A wall-mounted charge system, such as one you can install in your house or find at gas stations, can charge a car at 10kWh or more, but a conventional UK plug can only charge at 2-3kWh! Experts suggest installing an electric vehicle charger in your home is always a great idea.
DC/DC Converter
DC/DC converters convert higher-voltage DC power from high-voltage battery systems to 12V batteries needed to run the original 12V system. This system includes lights, wipers, and central locking. After conversion, the automobile doesn’t need its 12V system rewired, which is expensive.
Cooling System
Although electric vehicles are 85% efficient, they still generate some heat, which is typically not excessive. To maintain and optimize components, it is necessary to keep them cold. Battery and motor controller (inverter) cooling are required, however many parts are air-cooled. This thermal system has a tiny radiator, fan, coolant pump, and pipes to circulate coolant. The closed-loop system uses fluid to remove heat from heat-sensitive components.
The following 3 components make up the electric car cooling system:
- Radiator: cools system coolant fluid.
- Coolant removes heat from electric car components.
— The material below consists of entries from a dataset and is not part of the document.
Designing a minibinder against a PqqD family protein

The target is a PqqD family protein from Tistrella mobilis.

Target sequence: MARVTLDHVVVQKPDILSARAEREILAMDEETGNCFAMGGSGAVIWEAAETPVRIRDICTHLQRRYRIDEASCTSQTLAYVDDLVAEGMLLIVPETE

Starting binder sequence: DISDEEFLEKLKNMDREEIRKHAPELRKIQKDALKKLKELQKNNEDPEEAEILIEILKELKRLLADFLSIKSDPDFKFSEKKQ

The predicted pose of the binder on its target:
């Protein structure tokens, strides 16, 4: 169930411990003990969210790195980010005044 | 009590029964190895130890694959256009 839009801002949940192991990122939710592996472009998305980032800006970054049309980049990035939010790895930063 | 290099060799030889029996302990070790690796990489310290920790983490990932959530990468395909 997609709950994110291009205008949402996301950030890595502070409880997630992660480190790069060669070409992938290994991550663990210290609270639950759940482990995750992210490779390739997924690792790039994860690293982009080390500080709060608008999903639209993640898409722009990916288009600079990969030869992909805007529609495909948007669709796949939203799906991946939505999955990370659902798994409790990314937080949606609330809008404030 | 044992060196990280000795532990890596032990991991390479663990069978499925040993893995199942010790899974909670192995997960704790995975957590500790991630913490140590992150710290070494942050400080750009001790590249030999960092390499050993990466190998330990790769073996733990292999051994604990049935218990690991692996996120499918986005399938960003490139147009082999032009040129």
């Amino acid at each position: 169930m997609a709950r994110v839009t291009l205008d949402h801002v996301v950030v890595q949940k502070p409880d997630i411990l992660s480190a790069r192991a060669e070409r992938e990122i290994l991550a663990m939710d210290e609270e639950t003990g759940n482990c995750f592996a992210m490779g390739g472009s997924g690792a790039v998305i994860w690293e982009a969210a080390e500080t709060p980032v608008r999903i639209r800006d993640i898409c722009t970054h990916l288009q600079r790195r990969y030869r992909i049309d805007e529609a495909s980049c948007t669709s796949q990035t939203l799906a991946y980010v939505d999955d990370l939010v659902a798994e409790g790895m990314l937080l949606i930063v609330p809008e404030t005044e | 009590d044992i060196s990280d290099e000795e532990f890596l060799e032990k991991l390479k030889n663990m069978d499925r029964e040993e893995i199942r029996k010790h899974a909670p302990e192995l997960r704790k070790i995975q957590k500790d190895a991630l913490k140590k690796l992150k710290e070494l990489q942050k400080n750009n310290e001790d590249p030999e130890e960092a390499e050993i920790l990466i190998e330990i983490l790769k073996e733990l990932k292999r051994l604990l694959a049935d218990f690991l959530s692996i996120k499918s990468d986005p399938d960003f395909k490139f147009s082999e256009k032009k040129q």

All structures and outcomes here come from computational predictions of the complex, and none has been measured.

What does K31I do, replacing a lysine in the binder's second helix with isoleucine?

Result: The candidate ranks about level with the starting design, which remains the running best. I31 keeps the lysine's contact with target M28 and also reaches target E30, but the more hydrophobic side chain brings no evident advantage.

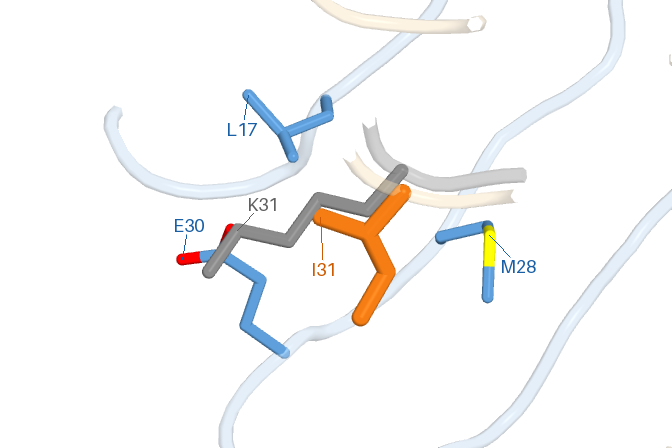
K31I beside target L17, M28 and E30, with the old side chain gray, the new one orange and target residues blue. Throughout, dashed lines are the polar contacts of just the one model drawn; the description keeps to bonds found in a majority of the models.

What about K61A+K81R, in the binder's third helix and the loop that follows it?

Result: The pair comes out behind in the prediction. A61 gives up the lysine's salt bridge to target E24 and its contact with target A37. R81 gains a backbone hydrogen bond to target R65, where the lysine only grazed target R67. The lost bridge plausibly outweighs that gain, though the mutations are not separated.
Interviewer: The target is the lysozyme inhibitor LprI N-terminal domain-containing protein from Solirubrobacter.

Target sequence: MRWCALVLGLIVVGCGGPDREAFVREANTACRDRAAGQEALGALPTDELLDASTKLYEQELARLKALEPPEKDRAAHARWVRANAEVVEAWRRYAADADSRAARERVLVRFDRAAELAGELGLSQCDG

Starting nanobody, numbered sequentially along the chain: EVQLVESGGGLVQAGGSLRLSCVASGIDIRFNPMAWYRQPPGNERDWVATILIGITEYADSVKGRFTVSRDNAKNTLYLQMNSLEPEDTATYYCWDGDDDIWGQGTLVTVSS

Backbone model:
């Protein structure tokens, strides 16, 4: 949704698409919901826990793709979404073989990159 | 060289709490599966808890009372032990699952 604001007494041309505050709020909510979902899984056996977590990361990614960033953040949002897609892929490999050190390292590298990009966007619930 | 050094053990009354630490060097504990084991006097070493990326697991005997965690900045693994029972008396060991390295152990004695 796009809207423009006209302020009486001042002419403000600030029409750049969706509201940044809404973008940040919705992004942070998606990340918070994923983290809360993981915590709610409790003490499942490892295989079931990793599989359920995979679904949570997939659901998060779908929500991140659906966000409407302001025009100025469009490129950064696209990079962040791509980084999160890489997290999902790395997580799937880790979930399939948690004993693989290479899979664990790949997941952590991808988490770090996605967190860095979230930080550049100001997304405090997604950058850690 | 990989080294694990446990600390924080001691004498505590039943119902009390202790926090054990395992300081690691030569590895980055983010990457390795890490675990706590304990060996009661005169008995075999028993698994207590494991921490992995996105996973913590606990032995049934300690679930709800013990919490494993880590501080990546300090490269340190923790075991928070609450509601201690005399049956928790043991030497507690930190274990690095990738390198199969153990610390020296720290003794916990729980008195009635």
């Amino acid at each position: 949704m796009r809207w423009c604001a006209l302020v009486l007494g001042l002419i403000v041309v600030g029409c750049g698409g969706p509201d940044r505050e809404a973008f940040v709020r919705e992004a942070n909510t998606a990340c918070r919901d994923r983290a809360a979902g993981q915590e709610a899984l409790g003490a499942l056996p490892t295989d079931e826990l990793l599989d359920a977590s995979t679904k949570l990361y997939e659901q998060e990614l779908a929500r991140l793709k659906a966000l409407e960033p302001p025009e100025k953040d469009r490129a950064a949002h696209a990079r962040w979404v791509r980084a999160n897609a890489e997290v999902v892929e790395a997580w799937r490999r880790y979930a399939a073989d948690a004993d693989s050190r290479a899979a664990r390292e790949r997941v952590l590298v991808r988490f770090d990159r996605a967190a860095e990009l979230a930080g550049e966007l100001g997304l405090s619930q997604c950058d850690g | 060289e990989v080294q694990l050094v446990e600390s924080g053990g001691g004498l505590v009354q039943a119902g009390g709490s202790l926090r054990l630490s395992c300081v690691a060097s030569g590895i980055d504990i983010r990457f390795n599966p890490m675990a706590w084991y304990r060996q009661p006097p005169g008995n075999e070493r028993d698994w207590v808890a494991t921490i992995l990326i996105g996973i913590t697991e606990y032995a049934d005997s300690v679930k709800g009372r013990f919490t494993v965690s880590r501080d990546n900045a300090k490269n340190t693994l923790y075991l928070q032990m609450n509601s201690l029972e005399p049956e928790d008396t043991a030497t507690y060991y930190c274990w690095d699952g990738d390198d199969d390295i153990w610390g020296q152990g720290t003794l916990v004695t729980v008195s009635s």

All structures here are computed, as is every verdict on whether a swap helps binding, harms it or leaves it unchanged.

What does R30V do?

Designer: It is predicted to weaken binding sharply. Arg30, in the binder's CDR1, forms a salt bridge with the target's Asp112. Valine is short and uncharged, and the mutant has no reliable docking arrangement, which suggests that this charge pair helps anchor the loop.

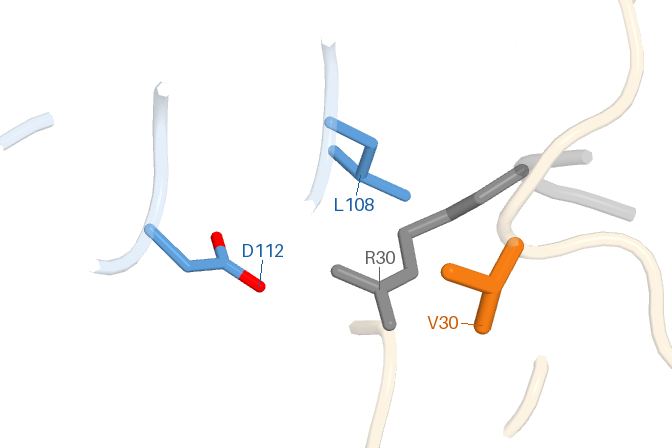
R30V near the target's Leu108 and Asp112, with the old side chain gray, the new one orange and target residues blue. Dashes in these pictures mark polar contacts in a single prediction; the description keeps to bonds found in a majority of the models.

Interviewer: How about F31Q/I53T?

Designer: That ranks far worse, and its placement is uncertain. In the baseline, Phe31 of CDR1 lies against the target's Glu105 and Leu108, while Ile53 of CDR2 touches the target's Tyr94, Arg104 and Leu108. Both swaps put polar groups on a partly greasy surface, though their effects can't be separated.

- Fan: in slow traffic, this component circulates cold air into the coolant.
Charger Port
The charging port is often mounted near the original fuel filler. It charges the high-voltage battery pack straight from the car’s charging system. Electric conversions in the UK and Europe utilize Type 2 plugs, which are standardized to charge at multiple locations without adapters or costly connections. Most people don’t know that UK 3-pin sockets can charge electric vehicle conversions. Although sluggish, this eliminates the need to find a charger. Some battery packs can charge from 0-100% in 8 hours with a standard socket or 4 hours with a wall-mounted charging station.
Concluding Remarks
Electric cars are the future. For electric automobiles to replace gas-based cars, thinking and technology both need to be changed. As technology advances, electric automobiles will become more inexpensive and popular. Electric vehicles have various parts, and most are new to regular vehicle owners, so we hope this information helped! Industry Saga is committed to providing you with all the latest happening in the world of EVs in each and every part of the world.